Thais de Castro Barbosa, José Edgar Nicoletti de Carvalho, Leonice Lourenço Poyares, Silvana Bordin, Ubiratan Fabres Machado and Maria Tereza Nunes

Department of Physiology and Biophysics, Institute of Biomedical Sciences, University of São Paulo, 05508-900 São Paulo, São Paulo, Brazil

Address all correspondence and requests for reprints to: Maria Tereza Nunes, Ph.D., Associate Professor, Department of Physiology and Biophysics, Institute of Biomedical Sciences, University of São Paulo, 05508-900 São Paulo, São Paulo, Brazil. E-mail: mtnunes{at}icb.usp.br.

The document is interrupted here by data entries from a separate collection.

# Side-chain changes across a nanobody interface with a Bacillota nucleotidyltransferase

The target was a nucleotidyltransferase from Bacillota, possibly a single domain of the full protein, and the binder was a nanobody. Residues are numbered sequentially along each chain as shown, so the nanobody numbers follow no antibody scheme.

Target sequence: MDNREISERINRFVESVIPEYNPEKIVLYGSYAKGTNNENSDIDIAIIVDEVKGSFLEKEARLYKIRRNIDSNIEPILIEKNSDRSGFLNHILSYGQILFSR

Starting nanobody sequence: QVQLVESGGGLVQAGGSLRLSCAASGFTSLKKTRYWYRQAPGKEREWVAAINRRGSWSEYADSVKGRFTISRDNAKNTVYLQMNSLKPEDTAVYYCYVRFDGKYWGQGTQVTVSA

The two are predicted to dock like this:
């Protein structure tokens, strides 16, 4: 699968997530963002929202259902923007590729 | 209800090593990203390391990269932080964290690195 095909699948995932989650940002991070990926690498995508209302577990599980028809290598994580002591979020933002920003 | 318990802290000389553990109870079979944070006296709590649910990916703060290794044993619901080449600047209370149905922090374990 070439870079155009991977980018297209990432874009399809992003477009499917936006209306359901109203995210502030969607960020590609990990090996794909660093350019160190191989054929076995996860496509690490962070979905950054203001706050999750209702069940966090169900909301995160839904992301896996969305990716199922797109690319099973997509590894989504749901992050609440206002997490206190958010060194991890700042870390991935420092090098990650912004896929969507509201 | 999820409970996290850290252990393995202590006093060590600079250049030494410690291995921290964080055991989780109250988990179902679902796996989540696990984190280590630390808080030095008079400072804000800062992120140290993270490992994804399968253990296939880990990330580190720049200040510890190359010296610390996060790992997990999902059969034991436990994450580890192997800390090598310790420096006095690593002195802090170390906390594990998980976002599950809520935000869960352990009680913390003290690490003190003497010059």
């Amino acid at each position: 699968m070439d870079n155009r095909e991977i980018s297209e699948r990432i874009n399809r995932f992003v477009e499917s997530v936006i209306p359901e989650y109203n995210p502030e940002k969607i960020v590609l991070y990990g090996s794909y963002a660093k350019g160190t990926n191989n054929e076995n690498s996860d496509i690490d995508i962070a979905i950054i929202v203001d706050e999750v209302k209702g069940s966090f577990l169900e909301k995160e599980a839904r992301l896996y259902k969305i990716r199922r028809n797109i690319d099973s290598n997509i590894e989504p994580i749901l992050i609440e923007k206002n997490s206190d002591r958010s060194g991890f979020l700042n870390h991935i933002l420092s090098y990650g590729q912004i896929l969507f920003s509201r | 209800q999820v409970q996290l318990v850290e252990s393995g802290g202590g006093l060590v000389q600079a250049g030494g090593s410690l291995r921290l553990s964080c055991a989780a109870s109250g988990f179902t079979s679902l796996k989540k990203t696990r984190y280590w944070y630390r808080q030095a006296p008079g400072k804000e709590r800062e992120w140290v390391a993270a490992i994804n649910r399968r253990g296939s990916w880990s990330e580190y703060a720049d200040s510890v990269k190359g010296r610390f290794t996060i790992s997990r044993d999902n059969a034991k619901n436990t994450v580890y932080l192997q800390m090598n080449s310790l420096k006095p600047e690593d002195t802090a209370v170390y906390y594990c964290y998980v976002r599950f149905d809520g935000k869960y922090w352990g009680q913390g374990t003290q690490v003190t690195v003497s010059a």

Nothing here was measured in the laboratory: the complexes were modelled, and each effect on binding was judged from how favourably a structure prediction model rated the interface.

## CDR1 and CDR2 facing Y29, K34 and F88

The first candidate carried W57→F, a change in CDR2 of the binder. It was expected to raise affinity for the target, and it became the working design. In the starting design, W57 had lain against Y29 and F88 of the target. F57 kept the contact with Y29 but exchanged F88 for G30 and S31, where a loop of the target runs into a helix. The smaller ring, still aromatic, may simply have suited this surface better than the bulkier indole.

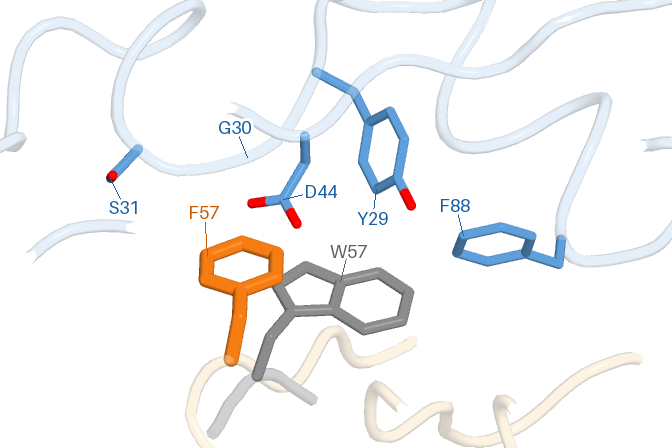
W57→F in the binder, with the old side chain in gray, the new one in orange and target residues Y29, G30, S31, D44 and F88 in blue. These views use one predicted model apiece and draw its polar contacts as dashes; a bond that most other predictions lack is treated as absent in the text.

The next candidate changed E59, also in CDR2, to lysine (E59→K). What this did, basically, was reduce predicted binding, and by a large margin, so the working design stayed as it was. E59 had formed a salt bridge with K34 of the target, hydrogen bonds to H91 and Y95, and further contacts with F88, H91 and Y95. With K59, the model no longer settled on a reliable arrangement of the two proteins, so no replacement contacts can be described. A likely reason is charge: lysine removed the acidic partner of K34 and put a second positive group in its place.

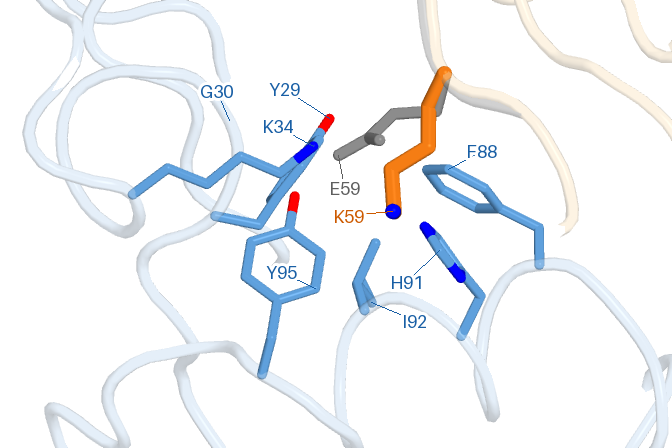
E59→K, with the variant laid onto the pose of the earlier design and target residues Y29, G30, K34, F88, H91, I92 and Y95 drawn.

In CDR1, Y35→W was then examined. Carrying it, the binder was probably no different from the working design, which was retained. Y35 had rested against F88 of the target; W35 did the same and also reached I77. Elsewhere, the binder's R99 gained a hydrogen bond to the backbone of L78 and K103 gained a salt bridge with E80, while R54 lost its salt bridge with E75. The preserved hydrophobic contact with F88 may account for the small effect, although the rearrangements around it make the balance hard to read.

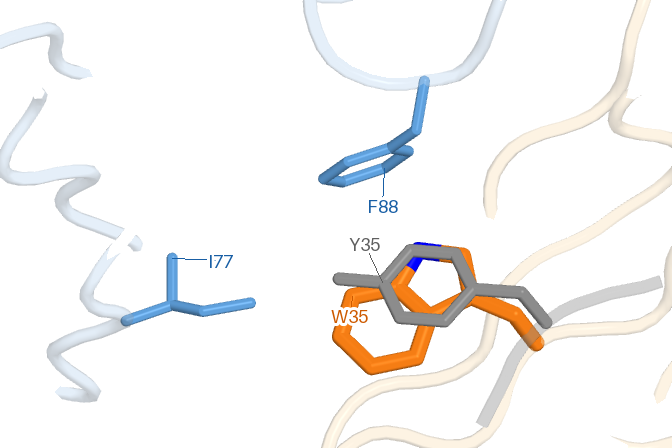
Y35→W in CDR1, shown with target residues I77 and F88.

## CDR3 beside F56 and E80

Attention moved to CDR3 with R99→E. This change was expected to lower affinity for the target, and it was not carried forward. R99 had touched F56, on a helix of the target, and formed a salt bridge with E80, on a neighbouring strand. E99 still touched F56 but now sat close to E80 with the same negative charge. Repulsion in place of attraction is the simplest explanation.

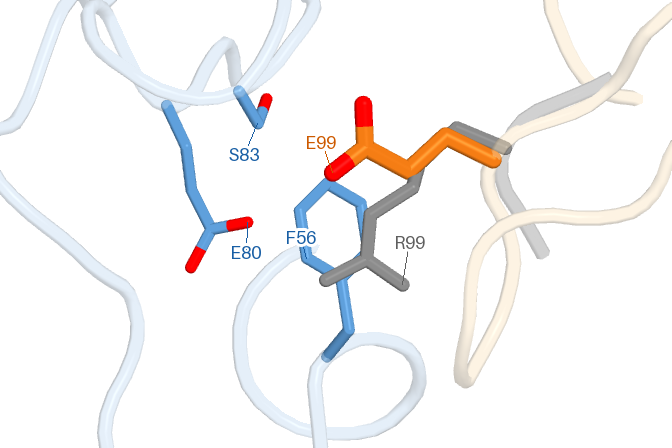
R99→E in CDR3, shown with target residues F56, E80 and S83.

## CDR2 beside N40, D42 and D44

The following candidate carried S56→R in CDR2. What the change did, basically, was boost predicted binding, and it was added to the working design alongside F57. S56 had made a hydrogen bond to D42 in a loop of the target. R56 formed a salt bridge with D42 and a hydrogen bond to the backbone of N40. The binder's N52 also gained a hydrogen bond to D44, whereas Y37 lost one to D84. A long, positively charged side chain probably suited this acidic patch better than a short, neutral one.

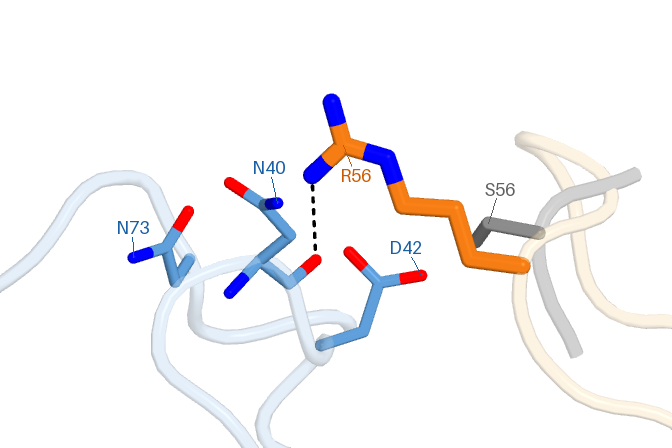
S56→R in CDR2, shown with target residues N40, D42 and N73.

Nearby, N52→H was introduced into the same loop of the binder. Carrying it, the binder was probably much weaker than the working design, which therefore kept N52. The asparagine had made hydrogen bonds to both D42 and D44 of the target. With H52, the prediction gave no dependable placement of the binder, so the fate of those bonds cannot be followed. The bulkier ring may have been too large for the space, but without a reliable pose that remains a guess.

We have shown that rats chronically treated with Arginine (Arg), although normoglycemic, exhibit hyperinsulinemia and decreased blood glucose disappearance rate after an insulin challenge. Attempting to investigate the processes underlying these alterations, male Wistar rats were treated with Arg (35 mg/d), in drinking water, for 4 wk. Rats were then acutely stimulated with insulin, and the soleus and extensorum digitalis longus muscles, white adipose tissue (WAT), and liver were excised for total and/or phosphorylated insulin receptor (IR), IR substrate 1/2, Akt, Janus kinase 2, signal transducer and activator of transcription (STAT) 1/3/5, and p85{alpha}/55{alpha} determination. Muscles and WAT were also used for plasma membrane (PM) and microsome evaluation of glucose transporter (GLUT) 4 content. Pituitary GH mRNA, GH, and liver IGF-I mRNA expression were estimated. It was shown that Arg treatment: 1) did not affect phosphotyrosine-IR, whereas it decreased phosphotyrosine-IR substrate 1/2 and phosphoserine-Akt content in all tissues studied, indicating that insulin signaling is impaired at post-receptor level; 2) decreased PM GLUT4 content in both muscles and WAT; 3) increased the pituitary GH mRNA, GH, and liver IGF-I mRNA expression, the levels of phosphotyrosine-STAT5 in both muscles, phosphotyrosine-Janus kinase 2 in extensorum digitalis longus, phosphotyrosine-STAT3 in liver, and WAT as well as total p85{alpha} in soleus, indicating that GH signaling is enhanced in these tissues; and 4) increased p55{alpha} total content in muscles, WAT, and liver. The present findings provide the molecular mechanisms by which insulin resistance and, by extension, reduced GLUT4 content in PM of muscles and WAT take place after chronic administration of Arg, and further suggest a putative role for GH in its genesis, considering its diabetogenic effect.